---------- Listed entries ----------

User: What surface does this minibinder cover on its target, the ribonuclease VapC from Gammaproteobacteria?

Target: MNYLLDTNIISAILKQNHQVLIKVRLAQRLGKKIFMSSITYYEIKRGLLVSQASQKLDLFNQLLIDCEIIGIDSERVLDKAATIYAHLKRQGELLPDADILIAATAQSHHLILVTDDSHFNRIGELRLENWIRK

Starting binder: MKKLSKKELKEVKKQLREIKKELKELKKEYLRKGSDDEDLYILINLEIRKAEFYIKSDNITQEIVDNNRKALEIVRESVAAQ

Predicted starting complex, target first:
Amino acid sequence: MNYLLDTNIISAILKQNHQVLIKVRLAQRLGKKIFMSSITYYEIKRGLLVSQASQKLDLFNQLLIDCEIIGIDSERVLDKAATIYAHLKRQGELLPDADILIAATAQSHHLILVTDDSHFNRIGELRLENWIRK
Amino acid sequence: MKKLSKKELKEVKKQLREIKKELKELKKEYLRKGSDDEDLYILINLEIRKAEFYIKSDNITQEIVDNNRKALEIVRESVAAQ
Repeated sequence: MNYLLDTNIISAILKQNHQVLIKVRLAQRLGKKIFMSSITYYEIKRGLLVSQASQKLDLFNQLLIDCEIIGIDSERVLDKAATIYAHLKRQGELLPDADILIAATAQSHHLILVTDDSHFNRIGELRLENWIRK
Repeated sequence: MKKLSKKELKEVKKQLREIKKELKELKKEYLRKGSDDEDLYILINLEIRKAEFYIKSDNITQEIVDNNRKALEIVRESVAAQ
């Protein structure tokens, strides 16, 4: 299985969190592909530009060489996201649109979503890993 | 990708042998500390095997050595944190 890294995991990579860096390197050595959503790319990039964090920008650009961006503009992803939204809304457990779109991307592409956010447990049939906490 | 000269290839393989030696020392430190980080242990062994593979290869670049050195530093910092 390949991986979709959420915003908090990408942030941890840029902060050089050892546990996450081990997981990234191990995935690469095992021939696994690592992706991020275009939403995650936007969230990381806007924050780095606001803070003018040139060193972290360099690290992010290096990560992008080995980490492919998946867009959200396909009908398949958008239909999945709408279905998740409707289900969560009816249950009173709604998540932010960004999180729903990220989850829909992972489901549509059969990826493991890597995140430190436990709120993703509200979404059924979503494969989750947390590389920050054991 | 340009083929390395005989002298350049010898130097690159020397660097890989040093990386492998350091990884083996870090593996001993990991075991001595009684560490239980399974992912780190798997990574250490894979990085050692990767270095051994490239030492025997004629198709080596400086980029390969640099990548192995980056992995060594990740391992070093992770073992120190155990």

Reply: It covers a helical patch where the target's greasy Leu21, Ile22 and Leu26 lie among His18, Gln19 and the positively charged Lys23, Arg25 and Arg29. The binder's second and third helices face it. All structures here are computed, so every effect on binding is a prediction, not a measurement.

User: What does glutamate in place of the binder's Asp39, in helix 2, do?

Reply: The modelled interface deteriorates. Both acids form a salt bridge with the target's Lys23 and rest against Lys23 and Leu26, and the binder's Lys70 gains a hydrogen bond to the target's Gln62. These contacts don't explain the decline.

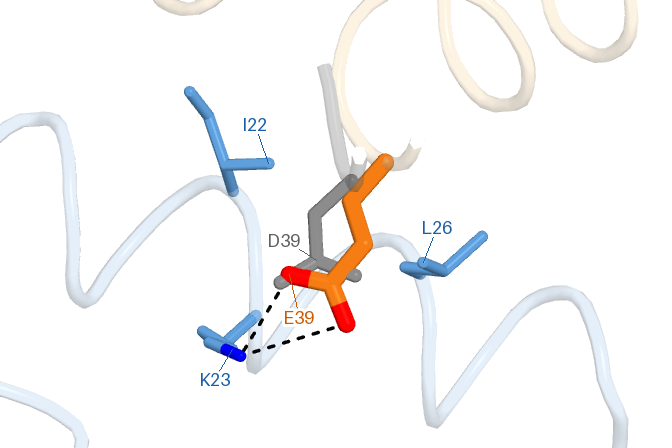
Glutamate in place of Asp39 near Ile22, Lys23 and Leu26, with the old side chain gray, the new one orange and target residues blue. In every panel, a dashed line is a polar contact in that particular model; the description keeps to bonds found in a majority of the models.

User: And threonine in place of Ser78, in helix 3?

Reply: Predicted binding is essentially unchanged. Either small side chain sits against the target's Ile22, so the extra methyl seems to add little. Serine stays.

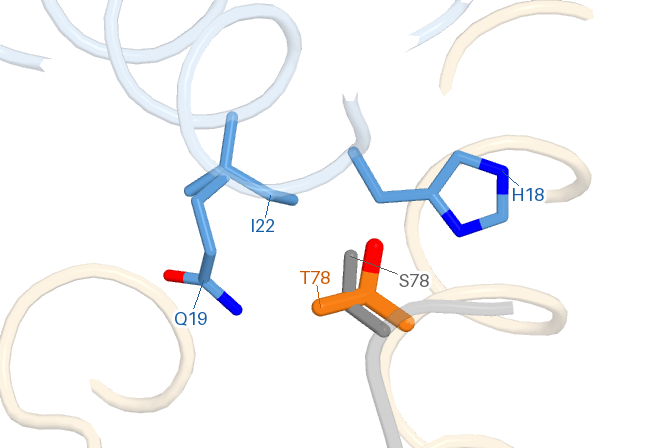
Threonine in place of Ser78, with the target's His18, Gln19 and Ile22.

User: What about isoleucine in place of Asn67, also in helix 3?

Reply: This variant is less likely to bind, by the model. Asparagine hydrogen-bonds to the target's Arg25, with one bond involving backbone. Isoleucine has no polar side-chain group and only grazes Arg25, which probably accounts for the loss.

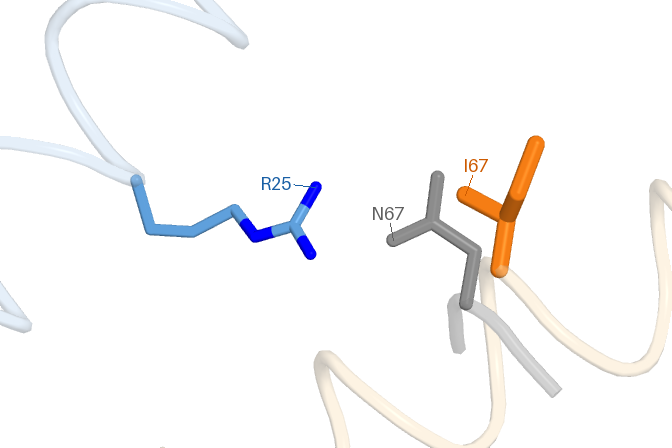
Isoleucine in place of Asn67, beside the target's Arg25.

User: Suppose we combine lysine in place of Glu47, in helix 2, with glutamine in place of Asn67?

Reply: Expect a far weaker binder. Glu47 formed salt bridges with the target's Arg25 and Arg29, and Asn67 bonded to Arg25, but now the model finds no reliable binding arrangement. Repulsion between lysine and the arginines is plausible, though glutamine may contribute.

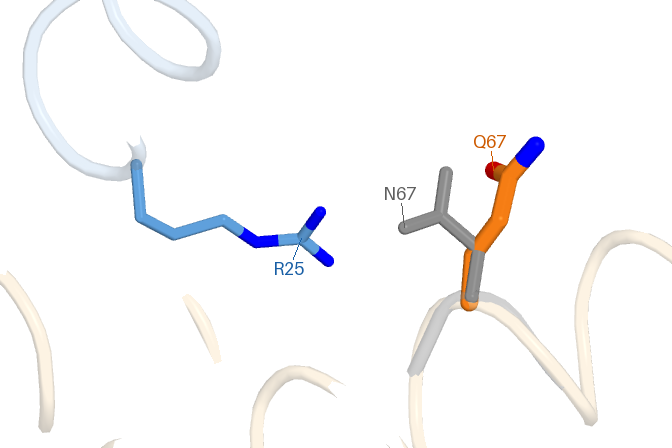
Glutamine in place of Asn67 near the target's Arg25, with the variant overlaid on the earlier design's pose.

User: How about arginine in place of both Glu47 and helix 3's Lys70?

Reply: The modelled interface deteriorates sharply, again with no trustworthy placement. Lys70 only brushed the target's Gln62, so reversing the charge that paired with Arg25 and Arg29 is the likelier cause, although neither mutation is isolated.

----------

**Work order:** Would you give the records again exactly, dropping the pictures?

**Exercise solution:**
User: What surface does this minibinder cover on its target, the ribonuclease VapC from Gammaproteobacteria?

Target: MNYLLDTNIISAILKQNHQVLIKVRLAQRLGKKIFMSSITYYEIKRGLLVSQASQKLDLFNQLLIDCEIIGIDSERVLDKAATIYAHLKRQGELLPDADILIAATAQSHHLILVTDDSHFNRIGELRLENWIRK

Starting binder: MKKLSKKELKEVKKQLREIKKELKELKKEYLRKGSDDEDLYILINLEIRKAEFYIKSDNITQEIVDNNRKALEIVRESVAAQ

Predicted starting complex, target first:
Amino acid sequence: MNYLLDTNIISAILKQNHQVLIKVRLAQRLGKKIFMSSITYYEIKRGLLVSQASQKLDLFNQLLIDCEIIGIDSERVLDKAATIYAHLKRQGELLPDADILIAATAQSHHLILVTDDSHFNRIGELRLENWIRK
Amino acid sequence: MKKLSKKELKEVKKQLREIKKELKELKKEYLRKGSDDEDLYILINLEIRKAEFYIKSDNITQEIVDNNRKALEIVRESVAAQ
Repeated sequence: MNYLLDTNIISAILKQNHQVLIKVRLAQRLGKKIFMSSITYYEIKRGLLVSQASQKLDLFNQLLIDCEIIGIDSERVLDKAATIYAHLKRQGELLPDADILIAATAQSHHLILVTDDSHFNRIGELRLENWIRK
Repeated sequence: MKKLSKKELKEVKKQLREIKKELKELKKEYLRKGSDDEDLYILINLEIRKAEFYIKSDNITQEIVDNNRKALEIVRESVAAQ
């Protein structure tokens, strides 16, 4: 299985969190592909530009060489996201649109979503890993 | 990708042998500390095997050595944190 890294995991990579860096390197050595959503790319990039964090920008650009961006503009992803939204809304457990779109991307592409956010447990049939906490 | 000269290839393989030696020392430190980080242990062994593979290869670049050195530093910092 390949991986979709959420915003908090990408942030941890840029902060050089050892546990996450081990997981990234191990995935690469095992021939696994690592992706991020275009939403995650936007969230990381806007924050780095606001803070003018040139060193972290360099690290992010290096990560992008080995980490492919998946867009959200396909009908398949958008239909999945709408279905998740409707289900969560009816249950009173709604998540932010960004999180729903990220989850829909992972489901549509059969990826493991890597995140430190436990709120993703509200979404059924979503494969989750947390590389920050054991 | 340009083929390395005989002298350049010898130097690159020397660097890989040093990386492998350091990884083996870090593996001993990991075991001595009684560490239980399974992912780190798997990574250490894979990085050692990767270095051994490239030492025997004629198709080596400086980029390969640099990548192995980056992995060594990740391992070093992770073992120190155990």

Reply: It covers a helical patch where the target's greasy Leu21, Ile22 and Leu26 lie among His18, Gln19 and the positively charged Lys23, Arg25 and Arg29. The binder's second and third helices face it. All structures here are computed, so every effect on binding is a prediction, not a measurement.

User: What does glutamate in place of the binder's Asp39, in helix 2, do?

Reply: The modelled interface deteriorates. Both acids form a salt bridge with the target's Lys23 and rest against Lys23 and Leu26, and the binder's Lys70 gains a hydrogen bond to the target's Gln62. These contacts don't explain the decline.

Glutamate in place of Asp39 near Ile22, Lys23 and Leu26, with the old side chain gray, the new one orange and target residues blue. In every panel, a dashed line is a polar contact in that particular model; the description keeps to bonds found in a majority of the models.

User: And threonine in place of Ser78, in helix 3?

Reply: Predicted binding is essentially unchanged. Either small side chain sits against the target's Ile22, so the extra methyl seems to add little. Serine stays.

Threonine in place of Ser78, with the target's His18, Gln19 and Ile22.

User: What about isoleucine in place of Asn67, also in helix 3?

Reply: This variant is less likely to bind, by the model. Asparagine hydrogen-bonds to the target's Arg25, with one bond involving backbone. Isoleucine has no polar side-chain group and only grazes Arg25, which probably accounts for the loss.

Isoleucine in place of Asn67, beside the target's Arg25.

User: Suppose we combine lysine in place of Glu47, in helix 2, with glutamine in place of Asn67?

Reply: Expect a far weaker binder. Glu47 formed salt bridges with the target's Arg25 and Arg29, and Asn67 bonded to Arg25, but now the model finds no reliable binding arrangement. Repulsion between lysine and the arginines is plausible, though glutamine may contribute.

Glutamine in place of Asn67 near the target's Arg25, with the variant overlaid on the earlier design's pose.

User: How about arginine in place of both Glu47 and helix 3's Lys70?

Reply: The modelled interface deteriorates sharply, again with no trustworthy placement. Lys70 only brushed the target's Gln62, so reversing the charge that paired with Arg25 and Arg29 is the likelier cause, although neither mutation is isolated.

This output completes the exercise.